In fairness to Col, Yorkie, he has a point. If one takes a step back for a moment, ignoring whether one is a Remainer or a Brexiteer, surely any supporter of a democratic process can see the absurdity of the situation. We’ve had a referendum in which the electorate voted by a majority to leave the EU. This is an indisputable fact.
Of course, ardent Remainers will say that any basis upon which the U.K. leaves the EU is a bad one. I respect that position. But to have the state of affairs that we now have, where parliament is effectively rejecting, or at least failing to agree, which route out of the EU we take is frankly absurd.
Like most of the electorate I very much doubt many of the MPs have even bothered to read the proposals fully, or would be able to grasp the complexities if they did. But this is no reason to abandon the whole thing. Whether legally binding or not, the electorate was asked what they wanted and it is parliament’s duty to deliver this or step aside.
My idiot conservative MP, Caroline Noakes, didn’t even vote last week for any of the options.
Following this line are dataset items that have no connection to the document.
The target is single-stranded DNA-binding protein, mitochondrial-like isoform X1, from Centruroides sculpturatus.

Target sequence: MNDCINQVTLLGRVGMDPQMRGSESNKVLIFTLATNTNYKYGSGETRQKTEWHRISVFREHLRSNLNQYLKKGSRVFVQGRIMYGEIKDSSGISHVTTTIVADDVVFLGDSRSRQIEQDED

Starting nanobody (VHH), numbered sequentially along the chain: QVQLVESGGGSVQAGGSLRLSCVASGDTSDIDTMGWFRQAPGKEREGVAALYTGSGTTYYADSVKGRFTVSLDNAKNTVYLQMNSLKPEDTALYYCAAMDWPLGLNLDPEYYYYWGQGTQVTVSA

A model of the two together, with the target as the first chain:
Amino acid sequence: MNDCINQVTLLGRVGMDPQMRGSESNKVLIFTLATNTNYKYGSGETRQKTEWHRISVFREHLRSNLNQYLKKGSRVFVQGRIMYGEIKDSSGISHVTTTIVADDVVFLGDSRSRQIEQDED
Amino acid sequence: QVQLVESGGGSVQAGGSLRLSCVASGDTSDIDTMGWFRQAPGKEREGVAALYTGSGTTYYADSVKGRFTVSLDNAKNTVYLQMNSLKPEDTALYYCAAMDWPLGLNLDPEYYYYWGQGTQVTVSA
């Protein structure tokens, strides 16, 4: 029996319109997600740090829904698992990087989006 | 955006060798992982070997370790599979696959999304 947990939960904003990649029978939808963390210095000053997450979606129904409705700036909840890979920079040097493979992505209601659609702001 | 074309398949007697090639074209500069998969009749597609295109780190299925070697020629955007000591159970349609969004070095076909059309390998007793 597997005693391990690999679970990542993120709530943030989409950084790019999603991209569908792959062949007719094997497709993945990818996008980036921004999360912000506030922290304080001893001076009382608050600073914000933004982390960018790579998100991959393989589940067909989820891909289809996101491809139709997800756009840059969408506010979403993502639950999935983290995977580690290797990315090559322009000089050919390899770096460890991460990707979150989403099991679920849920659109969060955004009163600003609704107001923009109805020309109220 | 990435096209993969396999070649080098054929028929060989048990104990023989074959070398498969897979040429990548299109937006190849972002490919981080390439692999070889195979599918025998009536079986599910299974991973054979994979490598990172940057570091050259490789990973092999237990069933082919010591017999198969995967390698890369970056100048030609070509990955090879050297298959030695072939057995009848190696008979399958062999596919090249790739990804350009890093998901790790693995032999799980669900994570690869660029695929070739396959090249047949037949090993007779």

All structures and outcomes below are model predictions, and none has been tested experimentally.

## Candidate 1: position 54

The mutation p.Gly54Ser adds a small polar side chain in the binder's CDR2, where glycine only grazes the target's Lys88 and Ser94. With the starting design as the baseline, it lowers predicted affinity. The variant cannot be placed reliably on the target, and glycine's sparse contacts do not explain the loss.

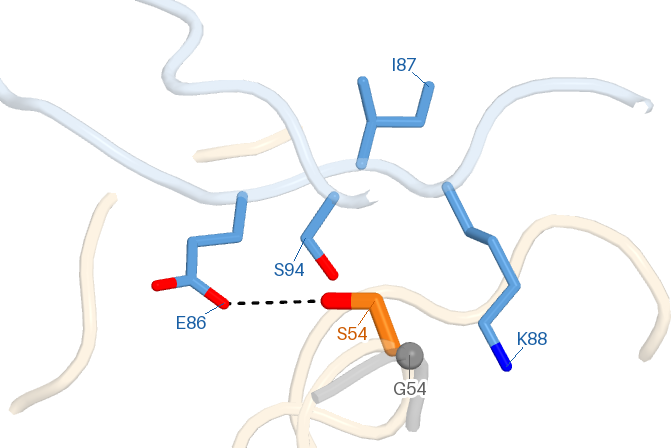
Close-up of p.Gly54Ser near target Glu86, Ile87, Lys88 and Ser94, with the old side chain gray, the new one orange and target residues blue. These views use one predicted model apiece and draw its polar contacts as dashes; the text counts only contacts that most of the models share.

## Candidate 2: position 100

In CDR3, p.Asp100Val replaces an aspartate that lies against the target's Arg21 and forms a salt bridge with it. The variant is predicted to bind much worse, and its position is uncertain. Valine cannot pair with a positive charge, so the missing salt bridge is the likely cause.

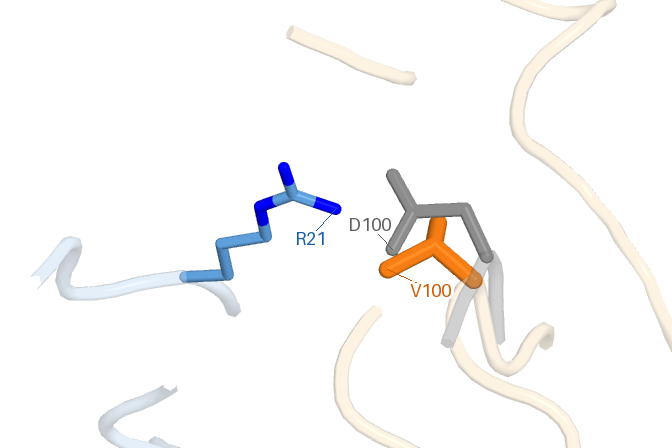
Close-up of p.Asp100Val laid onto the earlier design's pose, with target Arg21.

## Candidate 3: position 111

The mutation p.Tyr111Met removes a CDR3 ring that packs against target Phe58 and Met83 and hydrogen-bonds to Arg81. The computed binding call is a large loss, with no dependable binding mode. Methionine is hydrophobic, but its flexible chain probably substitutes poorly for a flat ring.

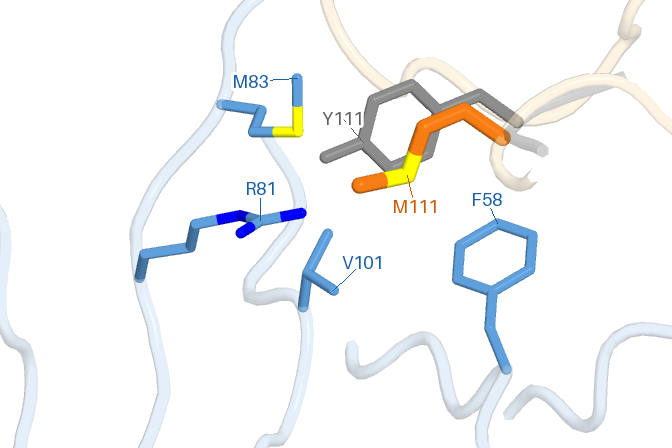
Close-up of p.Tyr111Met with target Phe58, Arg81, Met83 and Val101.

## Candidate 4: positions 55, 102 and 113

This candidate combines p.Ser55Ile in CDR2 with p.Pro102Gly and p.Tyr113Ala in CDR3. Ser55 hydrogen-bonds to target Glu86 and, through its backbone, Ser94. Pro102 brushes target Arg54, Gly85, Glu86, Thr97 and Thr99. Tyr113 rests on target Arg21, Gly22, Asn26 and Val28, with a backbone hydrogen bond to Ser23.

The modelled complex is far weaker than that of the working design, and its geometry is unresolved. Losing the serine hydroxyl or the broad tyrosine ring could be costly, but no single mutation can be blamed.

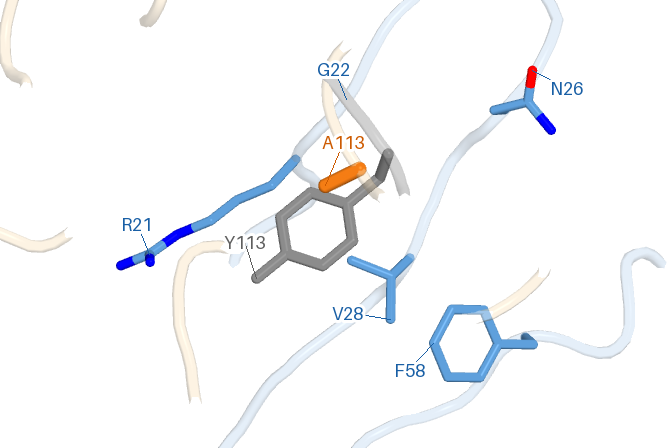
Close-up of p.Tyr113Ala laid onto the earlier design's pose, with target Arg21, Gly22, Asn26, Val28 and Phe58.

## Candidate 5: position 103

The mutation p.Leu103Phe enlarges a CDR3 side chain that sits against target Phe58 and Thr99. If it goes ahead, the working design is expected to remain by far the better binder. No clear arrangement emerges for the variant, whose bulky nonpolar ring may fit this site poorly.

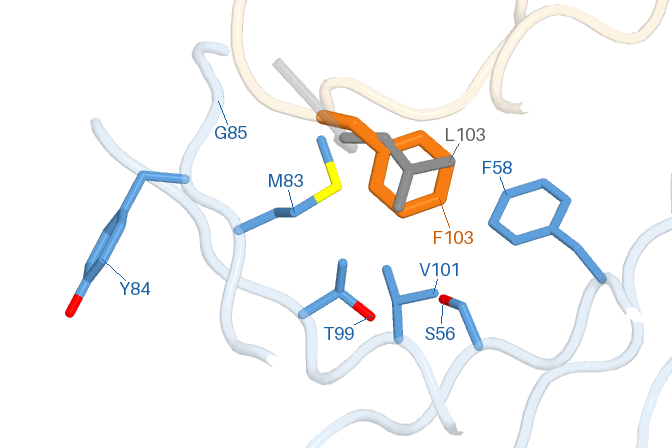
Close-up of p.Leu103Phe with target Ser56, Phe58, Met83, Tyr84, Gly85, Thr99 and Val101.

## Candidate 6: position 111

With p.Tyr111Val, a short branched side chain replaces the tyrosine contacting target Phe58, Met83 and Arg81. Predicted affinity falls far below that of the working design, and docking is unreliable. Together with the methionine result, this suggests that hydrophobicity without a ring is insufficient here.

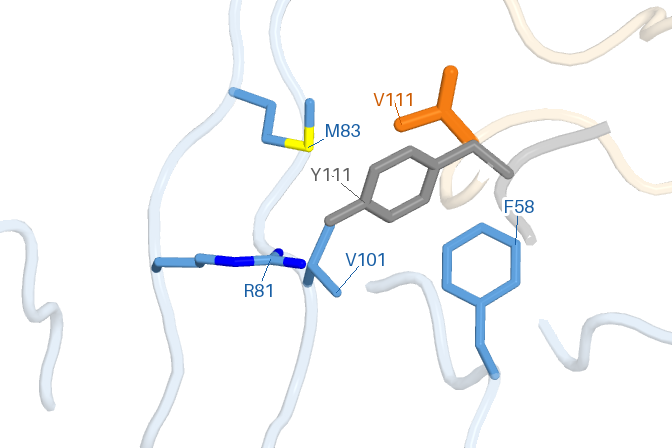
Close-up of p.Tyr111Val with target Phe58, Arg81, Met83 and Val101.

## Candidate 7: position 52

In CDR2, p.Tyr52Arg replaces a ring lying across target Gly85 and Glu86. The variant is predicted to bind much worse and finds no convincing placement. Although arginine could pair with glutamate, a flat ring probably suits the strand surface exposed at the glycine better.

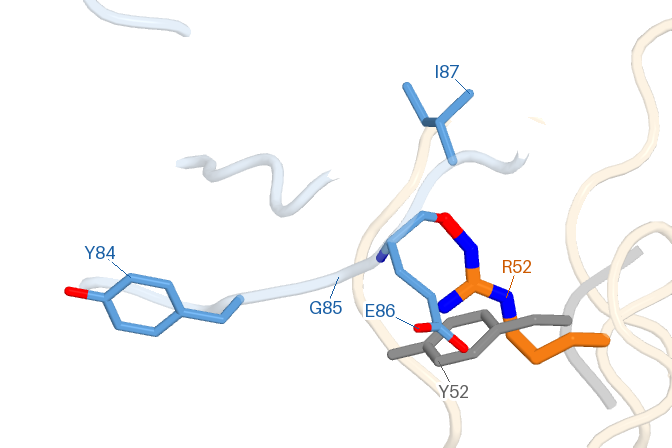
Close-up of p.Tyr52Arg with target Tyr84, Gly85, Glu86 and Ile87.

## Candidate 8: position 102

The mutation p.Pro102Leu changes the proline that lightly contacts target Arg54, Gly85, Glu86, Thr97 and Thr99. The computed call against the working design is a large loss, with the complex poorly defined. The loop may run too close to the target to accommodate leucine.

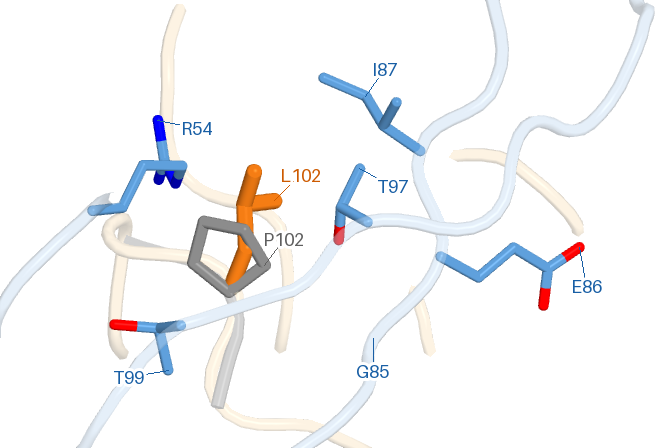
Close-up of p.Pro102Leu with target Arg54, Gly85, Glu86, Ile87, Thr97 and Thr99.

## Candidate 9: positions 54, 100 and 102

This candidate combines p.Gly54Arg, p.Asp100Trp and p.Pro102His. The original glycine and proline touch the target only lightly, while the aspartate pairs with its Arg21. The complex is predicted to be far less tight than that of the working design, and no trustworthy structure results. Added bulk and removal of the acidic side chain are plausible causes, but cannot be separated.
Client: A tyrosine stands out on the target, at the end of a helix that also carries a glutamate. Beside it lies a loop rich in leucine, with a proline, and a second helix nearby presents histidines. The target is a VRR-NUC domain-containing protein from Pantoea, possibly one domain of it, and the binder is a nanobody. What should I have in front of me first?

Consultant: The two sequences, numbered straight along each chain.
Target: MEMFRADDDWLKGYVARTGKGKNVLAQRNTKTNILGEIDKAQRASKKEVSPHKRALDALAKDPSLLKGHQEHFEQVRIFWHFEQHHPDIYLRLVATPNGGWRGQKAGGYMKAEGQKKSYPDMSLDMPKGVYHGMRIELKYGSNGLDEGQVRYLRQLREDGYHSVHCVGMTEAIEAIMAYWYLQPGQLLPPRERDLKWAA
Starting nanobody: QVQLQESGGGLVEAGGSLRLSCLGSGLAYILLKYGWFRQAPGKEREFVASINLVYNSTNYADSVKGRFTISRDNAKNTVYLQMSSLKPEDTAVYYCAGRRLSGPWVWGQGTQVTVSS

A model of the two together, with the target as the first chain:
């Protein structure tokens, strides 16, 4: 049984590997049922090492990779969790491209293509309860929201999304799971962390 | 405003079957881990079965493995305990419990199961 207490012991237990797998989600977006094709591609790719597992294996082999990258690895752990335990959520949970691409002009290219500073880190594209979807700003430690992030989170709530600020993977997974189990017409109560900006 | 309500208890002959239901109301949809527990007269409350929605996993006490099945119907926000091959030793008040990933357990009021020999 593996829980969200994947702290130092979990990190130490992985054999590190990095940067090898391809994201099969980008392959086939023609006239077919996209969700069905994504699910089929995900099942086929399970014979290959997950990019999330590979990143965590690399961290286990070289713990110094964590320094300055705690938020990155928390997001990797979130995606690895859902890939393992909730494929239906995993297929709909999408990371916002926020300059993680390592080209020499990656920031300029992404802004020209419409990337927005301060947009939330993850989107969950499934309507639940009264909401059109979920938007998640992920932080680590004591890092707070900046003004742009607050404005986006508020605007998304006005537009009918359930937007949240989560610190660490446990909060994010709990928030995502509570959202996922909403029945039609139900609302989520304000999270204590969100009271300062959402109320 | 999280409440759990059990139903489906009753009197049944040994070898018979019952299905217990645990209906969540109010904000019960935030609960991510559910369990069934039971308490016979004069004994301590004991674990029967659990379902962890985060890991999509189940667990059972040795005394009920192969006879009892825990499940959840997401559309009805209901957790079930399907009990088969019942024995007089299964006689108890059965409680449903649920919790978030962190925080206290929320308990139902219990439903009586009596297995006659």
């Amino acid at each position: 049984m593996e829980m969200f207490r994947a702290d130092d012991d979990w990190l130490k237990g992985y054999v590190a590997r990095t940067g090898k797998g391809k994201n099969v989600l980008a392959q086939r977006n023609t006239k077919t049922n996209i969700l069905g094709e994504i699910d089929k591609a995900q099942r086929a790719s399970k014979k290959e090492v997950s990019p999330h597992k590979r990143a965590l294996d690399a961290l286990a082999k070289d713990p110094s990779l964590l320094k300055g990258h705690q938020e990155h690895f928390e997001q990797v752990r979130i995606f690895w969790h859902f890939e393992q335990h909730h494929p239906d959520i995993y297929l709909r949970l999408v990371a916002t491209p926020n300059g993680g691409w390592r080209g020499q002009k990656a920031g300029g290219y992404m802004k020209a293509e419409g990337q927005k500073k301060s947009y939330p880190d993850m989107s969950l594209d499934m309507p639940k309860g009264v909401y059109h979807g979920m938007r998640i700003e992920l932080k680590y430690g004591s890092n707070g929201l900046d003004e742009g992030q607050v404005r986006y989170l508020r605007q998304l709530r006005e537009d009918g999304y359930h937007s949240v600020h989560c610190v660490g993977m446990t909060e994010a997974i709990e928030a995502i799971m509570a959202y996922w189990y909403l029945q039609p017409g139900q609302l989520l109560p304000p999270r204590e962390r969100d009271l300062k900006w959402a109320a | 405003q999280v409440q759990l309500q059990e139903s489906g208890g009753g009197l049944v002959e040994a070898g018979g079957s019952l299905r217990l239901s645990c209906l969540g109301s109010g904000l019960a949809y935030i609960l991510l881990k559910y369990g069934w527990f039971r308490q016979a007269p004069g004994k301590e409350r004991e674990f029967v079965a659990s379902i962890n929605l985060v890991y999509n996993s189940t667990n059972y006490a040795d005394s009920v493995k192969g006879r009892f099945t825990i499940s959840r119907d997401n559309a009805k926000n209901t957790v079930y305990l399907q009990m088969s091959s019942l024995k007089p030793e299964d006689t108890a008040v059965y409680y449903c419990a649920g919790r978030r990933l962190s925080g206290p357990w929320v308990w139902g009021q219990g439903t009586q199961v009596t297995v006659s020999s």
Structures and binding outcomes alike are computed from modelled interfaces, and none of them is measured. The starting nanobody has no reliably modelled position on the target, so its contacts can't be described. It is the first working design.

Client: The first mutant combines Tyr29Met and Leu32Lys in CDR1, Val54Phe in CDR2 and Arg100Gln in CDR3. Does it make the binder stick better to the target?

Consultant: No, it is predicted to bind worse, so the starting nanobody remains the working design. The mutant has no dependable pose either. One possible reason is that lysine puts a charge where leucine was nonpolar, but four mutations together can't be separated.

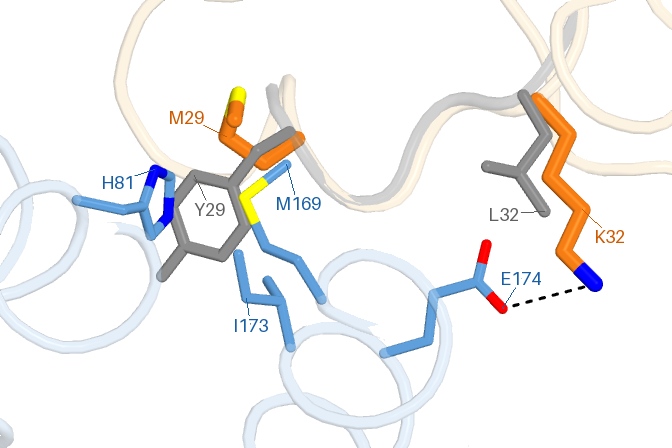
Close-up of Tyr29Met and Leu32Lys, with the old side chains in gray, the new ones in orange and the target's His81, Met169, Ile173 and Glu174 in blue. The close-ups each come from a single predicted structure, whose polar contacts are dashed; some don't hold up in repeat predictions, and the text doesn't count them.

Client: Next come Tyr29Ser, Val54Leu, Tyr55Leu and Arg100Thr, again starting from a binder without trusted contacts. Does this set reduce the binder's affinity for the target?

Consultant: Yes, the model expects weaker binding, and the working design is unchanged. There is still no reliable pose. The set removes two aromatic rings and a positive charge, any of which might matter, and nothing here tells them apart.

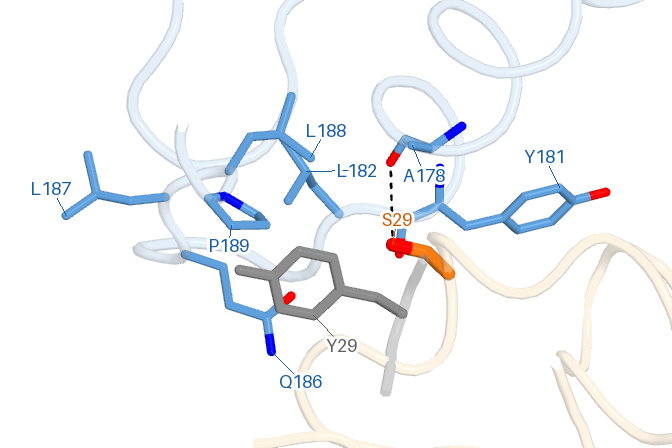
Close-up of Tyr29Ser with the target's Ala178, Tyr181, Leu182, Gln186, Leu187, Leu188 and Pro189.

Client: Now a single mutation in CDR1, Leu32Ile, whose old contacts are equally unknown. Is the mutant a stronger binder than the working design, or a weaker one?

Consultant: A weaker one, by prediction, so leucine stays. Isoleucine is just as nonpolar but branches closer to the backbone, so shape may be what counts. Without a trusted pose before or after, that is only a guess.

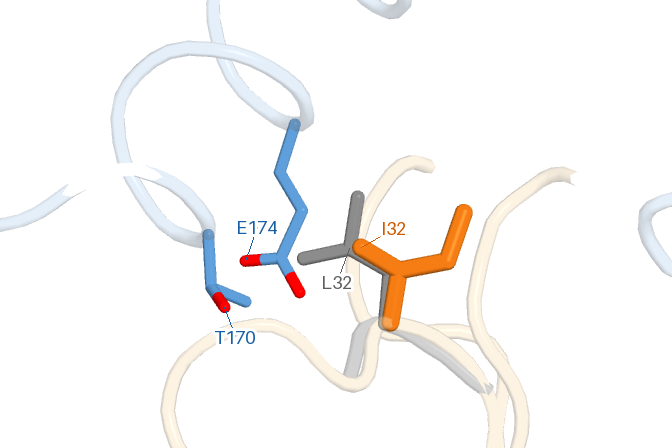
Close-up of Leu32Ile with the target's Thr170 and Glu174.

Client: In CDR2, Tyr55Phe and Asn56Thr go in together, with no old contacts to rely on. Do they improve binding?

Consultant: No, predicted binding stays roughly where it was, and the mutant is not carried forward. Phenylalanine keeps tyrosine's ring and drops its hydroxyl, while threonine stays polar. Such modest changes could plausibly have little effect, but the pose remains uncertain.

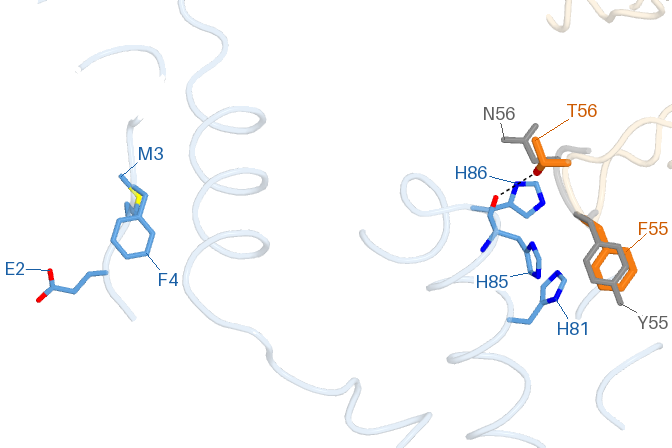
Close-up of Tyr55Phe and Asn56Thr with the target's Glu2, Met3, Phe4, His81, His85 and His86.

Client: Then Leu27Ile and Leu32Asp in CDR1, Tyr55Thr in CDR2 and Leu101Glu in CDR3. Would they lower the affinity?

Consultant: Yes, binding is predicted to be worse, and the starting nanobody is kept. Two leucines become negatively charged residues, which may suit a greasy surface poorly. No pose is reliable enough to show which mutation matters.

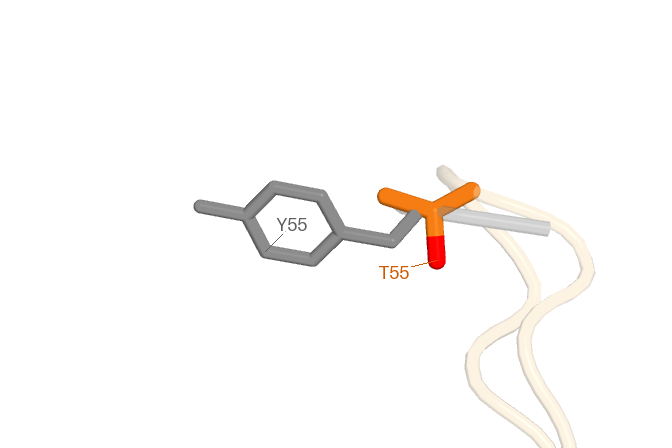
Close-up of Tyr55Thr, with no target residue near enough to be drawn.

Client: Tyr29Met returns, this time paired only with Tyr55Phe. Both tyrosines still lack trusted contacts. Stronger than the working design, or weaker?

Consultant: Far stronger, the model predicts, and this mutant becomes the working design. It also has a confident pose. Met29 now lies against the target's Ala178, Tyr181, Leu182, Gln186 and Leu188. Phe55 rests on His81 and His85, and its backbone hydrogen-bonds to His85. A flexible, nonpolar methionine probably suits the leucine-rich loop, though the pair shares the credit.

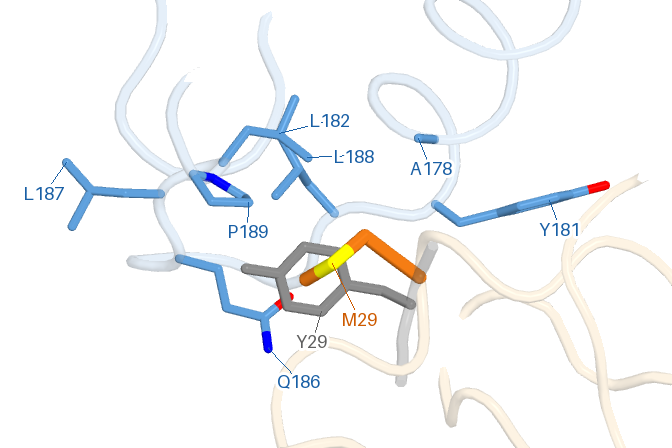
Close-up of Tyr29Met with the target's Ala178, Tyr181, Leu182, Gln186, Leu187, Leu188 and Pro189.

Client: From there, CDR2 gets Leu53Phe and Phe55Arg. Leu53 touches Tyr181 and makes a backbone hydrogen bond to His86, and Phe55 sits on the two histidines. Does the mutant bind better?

How can that be representing any of her constituents. Maybe I’ll cut her some slack and assume she abstained because she didn’t understand it enough and/or was bored. She looks like a horse, so maybe that’s all one needs to know.
Anyway, I digress.
I’ve said before that the referendum was the wrong way to go about Brexit. What we should have had was a General Election with a party campaigning for withdrawal from the EU that the electorate could have chosen to vote in on a clear manifesto. They were called UKIP and were unelectable.
To give us a referendum was, at least for people like me that want to leave the EU, the only chance we’d ever get to bring this about. So we took it. We’d never get such an opportunity again, would we?
May’s folly was not to form a coalition. Leaving the EU is a serious business and any politician putting country before party or self would’ve done this, then called a GE after delivering it. Rather like Churchill after the war. We’d have got a Brexit by now had she done this.
Adopting the Norway model would’ve been fairly easy too.
Alternatively, we could’ve gone for a gradual Brexit, effectively leaving this month, but with most of the EU provisions intact, then gradually retreating from or tweaking them over the course of a number of years. This was wholly do-able and fairly damage-free and would’ve given both sides - the U.K. and the EU - time and space to consider each facet carefully.
But, we are where we are. The unavoidable fact is that the majority of British people want to leave, so parliament has to make this happen. Or they can step aside.